Generally, the trade-off between sensitivity and specificity reached most optimal levels at a score of 5 or more, yielding sensitivity of 79%, specificity of 87%, positive predictive value of 68%, and negative predictive value of 92%, indicating that 79% of GPs truly were burnt out, and 87% were truly not burnt out, according to the MBI-EE when using a SIB cut-off score of 5 or more.
5. Discussion
Due to high prevalence of burnout in health care providers and the significant associations it has with important variables relating to mental and physical health and intention to leave, it is imperative that a brief, sensitive screening measure is available which allows for early identification of burnout. The results of this current study indicate that the SIB has significant potential to fulfill this gap due to its brevity, ease of administration and sound psychometric properties. Firstly, scores on the SIB were found to be highly associated with several person outcome variables previously documented to be related to burnout; self-rated general health, psychological distress, and early retirement intentions, thus lending evidence to its construct validity. Upon examination of its performance against the reference standard (maslach burnout inventory-emotional exhaustion subscale) (13), concurrent validity of the SIB was evidenced by findings of a high positive association between SIB and MBI-EE scores. This association was in this case higher than those reported by Hansen and Girgis (15) and Rohland et al. (16) while almost identical to that found by Dolan et al. (23) in their validation study amongst a large sample of primary care staff. The results from the bland-altman analysis similarly indicated that only a minimal bias exists of nearly half a point between the SIB and the EE, with EE scores being higher. However, a difference of this magnitude has minimal clinical implications in a screening context and suggest that the SIB and the EE provide reasonably similar measures across the scale. The sensitivity and specificity analyses confirmed the SIB’s ability to correctly identify highly burnt out participants with a high degree of accuracy, when using the full MBI-EE subscale as the standard.
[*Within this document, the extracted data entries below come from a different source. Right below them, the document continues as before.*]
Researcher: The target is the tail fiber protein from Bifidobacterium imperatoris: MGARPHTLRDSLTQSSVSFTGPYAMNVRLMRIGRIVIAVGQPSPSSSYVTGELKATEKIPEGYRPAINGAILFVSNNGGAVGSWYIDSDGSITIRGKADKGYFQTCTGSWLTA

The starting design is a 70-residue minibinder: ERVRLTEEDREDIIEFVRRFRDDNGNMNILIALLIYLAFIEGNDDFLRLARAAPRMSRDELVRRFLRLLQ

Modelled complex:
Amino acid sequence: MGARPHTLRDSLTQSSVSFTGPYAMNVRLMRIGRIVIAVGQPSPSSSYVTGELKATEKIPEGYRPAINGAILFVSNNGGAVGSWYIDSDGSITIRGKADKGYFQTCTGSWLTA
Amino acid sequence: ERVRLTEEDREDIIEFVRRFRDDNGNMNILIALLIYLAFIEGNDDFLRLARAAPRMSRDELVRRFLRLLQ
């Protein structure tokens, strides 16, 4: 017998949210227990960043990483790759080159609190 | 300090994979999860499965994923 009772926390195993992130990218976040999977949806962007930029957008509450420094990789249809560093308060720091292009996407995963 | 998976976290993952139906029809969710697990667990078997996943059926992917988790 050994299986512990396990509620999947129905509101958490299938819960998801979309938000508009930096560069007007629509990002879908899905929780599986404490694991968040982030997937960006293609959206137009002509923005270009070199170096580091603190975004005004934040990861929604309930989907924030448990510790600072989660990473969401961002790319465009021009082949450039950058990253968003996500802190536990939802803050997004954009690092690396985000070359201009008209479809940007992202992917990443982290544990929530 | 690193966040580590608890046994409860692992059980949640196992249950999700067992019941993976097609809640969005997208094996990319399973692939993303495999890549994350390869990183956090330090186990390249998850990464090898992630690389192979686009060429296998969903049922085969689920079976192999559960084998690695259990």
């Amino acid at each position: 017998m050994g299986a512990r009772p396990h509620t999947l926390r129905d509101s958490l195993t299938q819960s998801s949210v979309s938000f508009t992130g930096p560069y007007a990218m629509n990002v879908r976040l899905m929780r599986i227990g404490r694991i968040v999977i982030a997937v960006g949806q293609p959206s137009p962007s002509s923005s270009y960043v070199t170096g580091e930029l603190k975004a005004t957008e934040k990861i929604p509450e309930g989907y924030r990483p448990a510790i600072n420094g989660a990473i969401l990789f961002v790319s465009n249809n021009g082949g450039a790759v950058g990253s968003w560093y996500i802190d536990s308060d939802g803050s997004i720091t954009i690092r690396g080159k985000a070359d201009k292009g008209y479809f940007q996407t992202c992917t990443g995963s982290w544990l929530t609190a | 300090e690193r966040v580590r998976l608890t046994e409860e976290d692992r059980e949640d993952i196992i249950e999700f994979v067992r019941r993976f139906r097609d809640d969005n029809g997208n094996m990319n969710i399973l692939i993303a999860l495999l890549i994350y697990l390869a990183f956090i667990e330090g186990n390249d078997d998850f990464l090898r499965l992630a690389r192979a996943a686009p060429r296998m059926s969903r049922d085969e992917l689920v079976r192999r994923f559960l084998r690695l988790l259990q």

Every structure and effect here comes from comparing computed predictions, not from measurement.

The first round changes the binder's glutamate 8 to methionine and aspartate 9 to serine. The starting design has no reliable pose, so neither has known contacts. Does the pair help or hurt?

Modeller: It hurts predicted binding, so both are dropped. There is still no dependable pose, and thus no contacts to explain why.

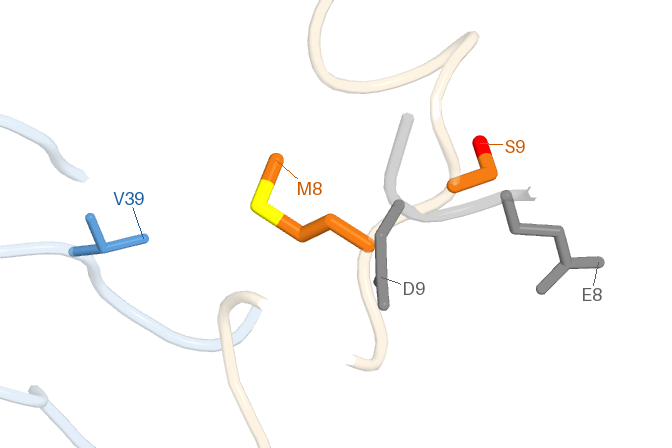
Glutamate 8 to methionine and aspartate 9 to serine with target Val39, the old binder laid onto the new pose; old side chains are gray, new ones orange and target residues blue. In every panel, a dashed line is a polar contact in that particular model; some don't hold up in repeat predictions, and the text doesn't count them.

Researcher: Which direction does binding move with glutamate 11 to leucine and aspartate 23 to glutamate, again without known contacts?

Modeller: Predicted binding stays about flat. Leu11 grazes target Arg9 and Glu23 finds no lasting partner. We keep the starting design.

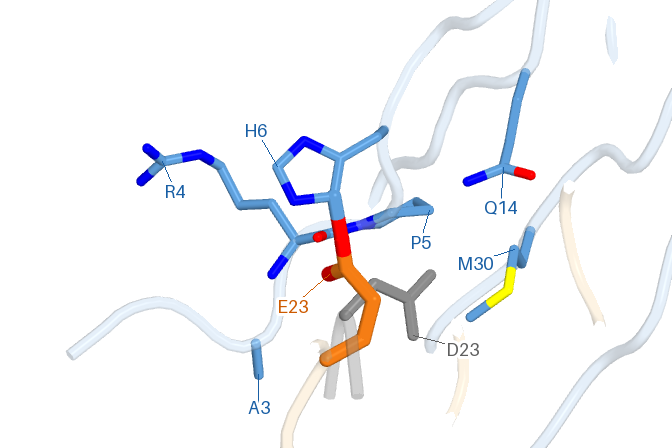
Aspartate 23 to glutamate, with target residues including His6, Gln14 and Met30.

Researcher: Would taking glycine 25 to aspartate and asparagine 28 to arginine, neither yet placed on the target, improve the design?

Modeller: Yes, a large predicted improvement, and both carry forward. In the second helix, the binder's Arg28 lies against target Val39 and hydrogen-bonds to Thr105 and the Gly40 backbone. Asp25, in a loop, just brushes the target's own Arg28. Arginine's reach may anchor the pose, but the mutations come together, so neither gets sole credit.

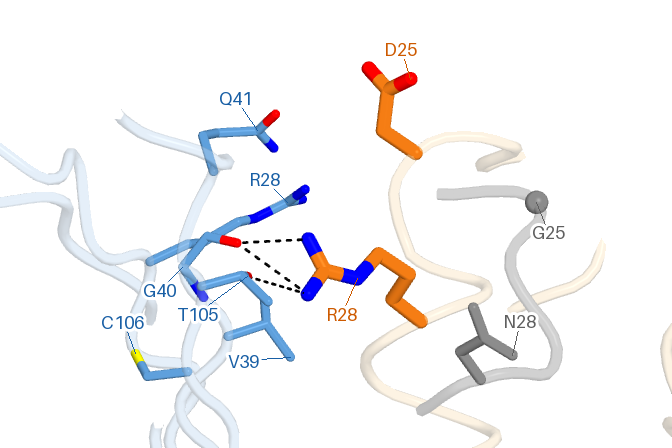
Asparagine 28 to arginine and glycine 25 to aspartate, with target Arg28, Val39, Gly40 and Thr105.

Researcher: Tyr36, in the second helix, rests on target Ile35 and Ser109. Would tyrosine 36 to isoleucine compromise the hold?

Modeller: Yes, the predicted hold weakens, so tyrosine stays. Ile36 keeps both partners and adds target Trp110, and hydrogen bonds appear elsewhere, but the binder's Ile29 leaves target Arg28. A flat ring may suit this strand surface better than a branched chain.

Some potential limitations to the current study should be noted. Firstly, a multi-faceted assessment of burnout incorporating the inclusion of objective measures of burnout (e.g. third-party assessment, absenteeism) in addition to the MBI-EE would be a stronger standard against which to test the utility of the SIB. Secondly, no inferences about the test-retest reliability of the SIB can be made on the basis of the current study, as it involved assessment at only one time point. Thirdly, the small sample size needs to be acknowledged.
However, the promising results from this study lend support to the utility of the Single Item Burnout Measure, with potential applicability in both human resource (including organizational scans) and research contexts, and calls for further testing of this tool in a larger sample across other health care settings.